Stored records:
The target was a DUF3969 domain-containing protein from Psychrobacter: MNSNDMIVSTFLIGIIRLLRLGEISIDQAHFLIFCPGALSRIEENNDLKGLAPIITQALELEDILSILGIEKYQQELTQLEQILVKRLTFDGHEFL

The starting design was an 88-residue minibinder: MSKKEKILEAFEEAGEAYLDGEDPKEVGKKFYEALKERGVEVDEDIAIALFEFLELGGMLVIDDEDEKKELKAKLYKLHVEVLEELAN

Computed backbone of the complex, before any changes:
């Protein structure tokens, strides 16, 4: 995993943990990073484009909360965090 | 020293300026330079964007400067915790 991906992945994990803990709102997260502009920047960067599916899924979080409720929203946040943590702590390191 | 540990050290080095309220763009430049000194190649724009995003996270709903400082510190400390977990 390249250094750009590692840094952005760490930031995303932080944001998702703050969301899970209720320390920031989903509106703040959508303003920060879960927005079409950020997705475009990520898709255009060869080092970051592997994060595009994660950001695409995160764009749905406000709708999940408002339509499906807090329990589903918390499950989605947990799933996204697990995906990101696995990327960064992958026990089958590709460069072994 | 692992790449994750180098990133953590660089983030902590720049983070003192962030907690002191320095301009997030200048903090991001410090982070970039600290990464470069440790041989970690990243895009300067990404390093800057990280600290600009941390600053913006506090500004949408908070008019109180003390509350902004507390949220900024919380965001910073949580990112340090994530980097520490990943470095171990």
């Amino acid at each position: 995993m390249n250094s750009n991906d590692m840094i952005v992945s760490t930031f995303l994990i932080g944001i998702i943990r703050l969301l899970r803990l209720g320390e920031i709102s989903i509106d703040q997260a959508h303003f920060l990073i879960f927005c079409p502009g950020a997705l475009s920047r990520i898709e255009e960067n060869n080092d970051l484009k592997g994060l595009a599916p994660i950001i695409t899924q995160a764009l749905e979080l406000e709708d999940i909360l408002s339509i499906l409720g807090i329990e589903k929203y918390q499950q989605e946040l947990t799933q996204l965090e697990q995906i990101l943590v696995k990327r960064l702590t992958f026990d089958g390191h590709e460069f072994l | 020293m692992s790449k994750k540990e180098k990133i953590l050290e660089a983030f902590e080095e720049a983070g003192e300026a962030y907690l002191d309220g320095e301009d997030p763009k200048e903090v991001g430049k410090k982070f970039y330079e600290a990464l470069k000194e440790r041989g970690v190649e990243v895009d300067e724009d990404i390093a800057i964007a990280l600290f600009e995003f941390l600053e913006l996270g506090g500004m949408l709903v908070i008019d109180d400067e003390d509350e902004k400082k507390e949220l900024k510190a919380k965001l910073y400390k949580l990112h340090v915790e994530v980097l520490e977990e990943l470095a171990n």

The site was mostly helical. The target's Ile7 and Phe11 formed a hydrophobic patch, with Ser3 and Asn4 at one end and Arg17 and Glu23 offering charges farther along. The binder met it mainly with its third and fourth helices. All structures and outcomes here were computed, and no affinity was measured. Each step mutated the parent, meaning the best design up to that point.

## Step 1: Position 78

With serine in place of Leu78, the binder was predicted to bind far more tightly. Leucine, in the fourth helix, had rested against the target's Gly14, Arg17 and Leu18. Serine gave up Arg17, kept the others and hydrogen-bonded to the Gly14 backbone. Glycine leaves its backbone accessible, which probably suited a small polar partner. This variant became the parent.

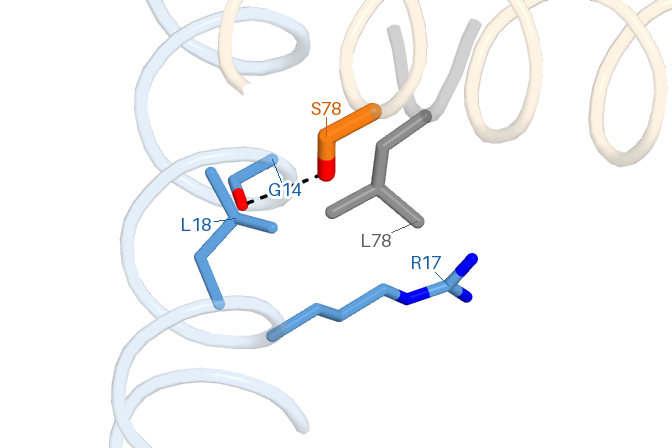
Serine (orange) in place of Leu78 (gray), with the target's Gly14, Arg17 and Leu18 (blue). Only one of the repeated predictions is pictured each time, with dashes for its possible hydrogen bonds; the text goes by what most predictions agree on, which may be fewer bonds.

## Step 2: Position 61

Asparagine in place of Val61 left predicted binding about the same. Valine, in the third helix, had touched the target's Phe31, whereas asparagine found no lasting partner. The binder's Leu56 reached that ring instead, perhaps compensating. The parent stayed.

WORK REQUEST
Taking the line with "Serine (orange) in" as the first, copy every line through the end of the entries above exactly, with no others.

SOLVED EXERCISE
Serine (orange) in place of Leu78 (gray), with the target's Gly14, Arg17 and Leu18 (blue). Only one of the repeated predictions is pictured each time, with dashes for its possible hydrogen bonds; the text goes by what most predictions agree on, which may be fewer bonds.

## Step 2: Position 61

Asparagine in place of Val61 left predicted binding about the same. Valine, in the third helix, had touched the target's Phe31, whereas asparagine found no lasting partner. The binder's Leu56 reached that ring instead, perhaps compensating. The parent stayed.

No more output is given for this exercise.